[PROVIDED DATA Boundary: Start]

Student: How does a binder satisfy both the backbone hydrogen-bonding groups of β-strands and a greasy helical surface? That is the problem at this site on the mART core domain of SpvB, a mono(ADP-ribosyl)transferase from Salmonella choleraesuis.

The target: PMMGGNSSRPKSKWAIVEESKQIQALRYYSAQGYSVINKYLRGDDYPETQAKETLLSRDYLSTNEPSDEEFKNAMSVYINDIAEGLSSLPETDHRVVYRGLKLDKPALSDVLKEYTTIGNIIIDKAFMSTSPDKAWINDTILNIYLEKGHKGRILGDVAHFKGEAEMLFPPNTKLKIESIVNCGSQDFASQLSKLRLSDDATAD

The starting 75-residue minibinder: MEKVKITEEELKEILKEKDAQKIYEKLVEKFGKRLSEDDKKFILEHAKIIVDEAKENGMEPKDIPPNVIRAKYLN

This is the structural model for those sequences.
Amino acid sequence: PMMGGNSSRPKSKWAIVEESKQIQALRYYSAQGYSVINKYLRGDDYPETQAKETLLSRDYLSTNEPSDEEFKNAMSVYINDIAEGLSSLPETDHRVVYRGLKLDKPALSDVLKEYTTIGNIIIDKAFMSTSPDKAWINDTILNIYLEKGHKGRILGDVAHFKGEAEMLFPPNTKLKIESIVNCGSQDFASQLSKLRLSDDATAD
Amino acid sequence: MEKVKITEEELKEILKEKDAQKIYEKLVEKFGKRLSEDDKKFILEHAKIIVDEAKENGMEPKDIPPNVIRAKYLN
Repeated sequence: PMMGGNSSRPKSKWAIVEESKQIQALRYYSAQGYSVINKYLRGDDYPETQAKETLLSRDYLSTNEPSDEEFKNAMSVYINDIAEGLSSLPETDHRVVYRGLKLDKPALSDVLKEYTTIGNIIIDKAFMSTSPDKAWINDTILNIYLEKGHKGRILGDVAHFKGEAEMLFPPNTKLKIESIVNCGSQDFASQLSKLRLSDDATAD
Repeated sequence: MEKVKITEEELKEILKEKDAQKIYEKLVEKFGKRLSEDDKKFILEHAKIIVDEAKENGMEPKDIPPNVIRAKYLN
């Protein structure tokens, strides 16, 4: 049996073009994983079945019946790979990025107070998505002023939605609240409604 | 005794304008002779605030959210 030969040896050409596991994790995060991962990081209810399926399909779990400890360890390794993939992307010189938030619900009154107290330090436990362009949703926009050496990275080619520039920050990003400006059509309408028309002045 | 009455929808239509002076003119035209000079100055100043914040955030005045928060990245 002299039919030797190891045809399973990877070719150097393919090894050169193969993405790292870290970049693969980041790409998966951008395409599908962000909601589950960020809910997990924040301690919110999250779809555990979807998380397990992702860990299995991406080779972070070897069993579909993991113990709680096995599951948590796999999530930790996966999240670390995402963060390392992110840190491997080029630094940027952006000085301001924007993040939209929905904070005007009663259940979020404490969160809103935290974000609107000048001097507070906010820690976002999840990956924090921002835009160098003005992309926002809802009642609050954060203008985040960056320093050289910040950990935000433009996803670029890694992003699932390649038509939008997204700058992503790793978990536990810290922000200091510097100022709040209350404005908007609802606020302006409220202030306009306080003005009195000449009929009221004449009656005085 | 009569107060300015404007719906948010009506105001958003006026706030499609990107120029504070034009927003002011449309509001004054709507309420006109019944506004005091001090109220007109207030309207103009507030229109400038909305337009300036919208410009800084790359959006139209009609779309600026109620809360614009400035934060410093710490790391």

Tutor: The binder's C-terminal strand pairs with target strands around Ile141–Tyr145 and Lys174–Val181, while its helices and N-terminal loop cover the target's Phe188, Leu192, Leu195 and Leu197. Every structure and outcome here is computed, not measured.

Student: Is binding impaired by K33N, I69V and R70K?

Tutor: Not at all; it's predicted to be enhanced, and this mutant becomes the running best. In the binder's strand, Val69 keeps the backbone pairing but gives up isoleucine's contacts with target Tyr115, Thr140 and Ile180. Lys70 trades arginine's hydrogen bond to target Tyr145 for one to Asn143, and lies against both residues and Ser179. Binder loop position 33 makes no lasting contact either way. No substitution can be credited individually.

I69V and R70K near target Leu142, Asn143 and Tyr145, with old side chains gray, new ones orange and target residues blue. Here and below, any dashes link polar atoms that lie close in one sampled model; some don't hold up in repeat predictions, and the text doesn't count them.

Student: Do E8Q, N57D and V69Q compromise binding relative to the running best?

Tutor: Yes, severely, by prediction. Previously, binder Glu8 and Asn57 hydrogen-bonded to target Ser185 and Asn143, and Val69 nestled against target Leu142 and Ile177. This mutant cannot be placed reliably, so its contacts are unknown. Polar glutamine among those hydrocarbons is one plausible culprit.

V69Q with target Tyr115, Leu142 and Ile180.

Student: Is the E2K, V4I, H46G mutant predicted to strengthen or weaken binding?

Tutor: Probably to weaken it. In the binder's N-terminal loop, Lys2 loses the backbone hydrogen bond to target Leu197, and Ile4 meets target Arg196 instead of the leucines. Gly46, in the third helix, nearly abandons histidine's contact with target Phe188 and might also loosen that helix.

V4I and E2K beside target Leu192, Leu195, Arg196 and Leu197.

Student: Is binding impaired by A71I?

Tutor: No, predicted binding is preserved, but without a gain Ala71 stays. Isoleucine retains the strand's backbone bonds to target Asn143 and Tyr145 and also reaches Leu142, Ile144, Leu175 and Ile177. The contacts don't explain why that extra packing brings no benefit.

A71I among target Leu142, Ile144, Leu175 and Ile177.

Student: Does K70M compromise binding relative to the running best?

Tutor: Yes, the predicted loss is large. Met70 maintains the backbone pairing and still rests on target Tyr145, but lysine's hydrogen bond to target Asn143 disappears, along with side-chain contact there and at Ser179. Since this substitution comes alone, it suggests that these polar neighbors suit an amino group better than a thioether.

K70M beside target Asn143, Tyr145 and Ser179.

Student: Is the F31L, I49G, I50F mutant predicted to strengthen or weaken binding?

[PROVIDED DATA Boundary: End]

● **WORK TASK**: Write out the material above exactly and in full.

● **EXERCISE OUTPUT**:
Student: How does a binder satisfy both the backbone hydrogen-bonding groups of β-strands and a greasy helical surface? That is the problem at this site on the mART core domain of SpvB, a mono(ADP-ribosyl)transferase from Salmonella choleraesuis.

The target: PMMGGNSSRPKSKWAIVEESKQIQALRYYSAQGYSVINKYLRGDDYPETQAKETLLSRDYLSTNEPSDEEFKNAMSVYINDIAEGLSSLPETDHRVVYRGLKLDKPALSDVLKEYTTIGNIIIDKAFMSTSPDKAWINDTILNIYLEKGHKGRILGDVAHFKGEAEMLFPPNTKLKIESIVNCGSQDFASQLSKLRLSDDATAD

The starting 75-residue minibinder: MEKVKITEEELKEILKEKDAQKIYEKLVEKFGKRLSEDDKKFILEHAKIIVDEAKENGMEPKDIPPNVIRAKYLN

This is the structural model for those sequences.
Amino acid sequence: PMMGGNSSRPKSKWAIVEESKQIQALRYYSAQGYSVINKYLRGDDYPETQAKETLLSRDYLSTNEPSDEEFKNAMSVYINDIAEGLSSLPETDHRVVYRGLKLDKPALSDVLKEYTTIGNIIIDKAFMSTSPDKAWINDTILNIYLEKGHKGRILGDVAHFKGEAEMLFPPNTKLKIESIVNCGSQDFASQLSKLRLSDDATAD
Amino acid sequence: MEKVKITEEELKEILKEKDAQKIYEKLVEKFGKRLSEDDKKFILEHAKIIVDEAKENGMEPKDIPPNVIRAKYLN
Repeated sequence: PMMGGNSSRPKSKWAIVEESKQIQALRYYSAQGYSVINKYLRGDDYPETQAKETLLSRDYLSTNEPSDEEFKNAMSVYINDIAEGLSSLPETDHRVVYRGLKLDKPALSDVLKEYTTIGNIIIDKAFMSTSPDKAWINDTILNIYLEKGHKGRILGDVAHFKGEAEMLFPPNTKLKIESIVNCGSQDFASQLSKLRLSDDATAD
Repeated sequence: MEKVKITEEELKEILKEKDAQKIYEKLVEKFGKRLSEDDKKFILEHAKIIVDEAKENGMEPKDIPPNVIRAKYLN
């Protein structure tokens, strides 16, 4: 049996073009994983079945019946790979990025107070998505002023939605609240409604 | 005794304008002779605030959210 030969040896050409596991994790995060991962990081209810399926399909779990400890360890390794993939992307010189938030619900009154107290330090436990362009949703926009050496990275080619520039920050990003400006059509309408028309002045 | 009455929808239509002076003119035209000079100055100043914040955030005045928060990245 002299039919030797190891045809399973990877070719150097393919090894050169193969993405790292870290970049693969980041790409998966951008395409599908962000909601589950960020809910997990924040301690919110999250779809555990979807998380397990992702860990299995991406080779972070070897069993579909993991113990709680096995599951948590796999999530930790996966999240670390995402963060390392992110840190491997080029630094940027952006000085301001924007993040939209929905904070005007009663259940979020404490969160809103935290974000609107000048001097507070906010820690976002999840990956924090921002835009160098003005992309926002809802009642609050954060203008985040960056320093050289910040950990935000433009996803670029890694992003699932390649038509939008997204700058992503790793978990536990810290922000200091510097100022709040209350404005908007609802606020302006409220202030306009306080003005009195000449009929009221004449009656005085 | 009569107060300015404007719906948010009506105001958003006026706030499609990107120029504070034009927003002011449309509001004054709507309420006109019944506004005091001090109220007109207030309207103009507030229109400038909305337009300036919208410009800084790359959006139209009609779309600026109620809360614009400035934060410093710490790391």

Tutor: The binder's C-terminal strand pairs with target strands around Ile141–Tyr145 and Lys174–Val181, while its helices and N-terminal loop cover the target's Phe188, Leu192, Leu195 and Leu197. Every structure and outcome here is computed, not measured.

Student: Is binding impaired by K33N, I69V and R70K?

Tutor: Not at all; it's predicted to be enhanced, and this mutant becomes the running best. In the binder's strand, Val69 keeps the backbone pairing but gives up isoleucine's contacts with target Tyr115, Thr140 and Ile180. Lys70 trades arginine's hydrogen bond to target Tyr145 for one to Asn143, and lies against both residues and Ser179. Binder loop position 33 makes no lasting contact either way. No substitution can be credited individually.

I69V and R70K near target Leu142, Asn143 and Tyr145, with old side chains gray, new ones orange and target residues blue. Here and below, any dashes link polar atoms that lie close in one sampled model; some don't hold up in repeat predictions, and the text doesn't count them.

Student: Do E8Q, N57D and V69Q compromise binding relative to the running best?

Tutor: Yes, severely, by prediction. Previously, binder Glu8 and Asn57 hydrogen-bonded to target Ser185 and Asn143, and Val69 nestled against target Leu142 and Ile177. This mutant cannot be placed reliably, so its contacts are unknown. Polar glutamine among those hydrocarbons is one plausible culprit.

V69Q with target Tyr115, Leu142 and Ile180.

Student: Is the E2K, V4I, H46G mutant predicted to strengthen or weaken binding?

Tutor: Probably to weaken it. In the binder's N-terminal loop, Lys2 loses the backbone hydrogen bond to target Leu197, and Ile4 meets target Arg196 instead of the leucines. Gly46, in the third helix, nearly abandons histidine's contact with target Phe188 and might also loosen that helix.

V4I and E2K beside target Leu192, Leu195, Arg196 and Leu197.

Student: Is binding impaired by A71I?

Tutor: No, predicted binding is preserved, but without a gain Ala71 stays. Isoleucine retains the strand's backbone bonds to target Asn143 and Tyr145 and also reaches Leu142, Ile144, Leu175 and Ile177. The contacts don't explain why that extra packing brings no benefit.

A71I among target Leu142, Ile144, Leu175 and Ile177.

Student: Does K70M compromise binding relative to the running best?

Tutor: Yes, the predicted loss is large. Met70 maintains the backbone pairing and still rests on target Tyr145, but lysine's hydrogen bond to target Asn143 disappears, along with side-chain contact there and at Ser179. Since this substitution comes alone, it suggests that these polar neighbors suit an amino group better than a thioether.

K70M beside target Asn143, Tyr145 and Ser179.

Student: Is the F31L, I49G, I50F mutant predicted to strengthen or weaken binding?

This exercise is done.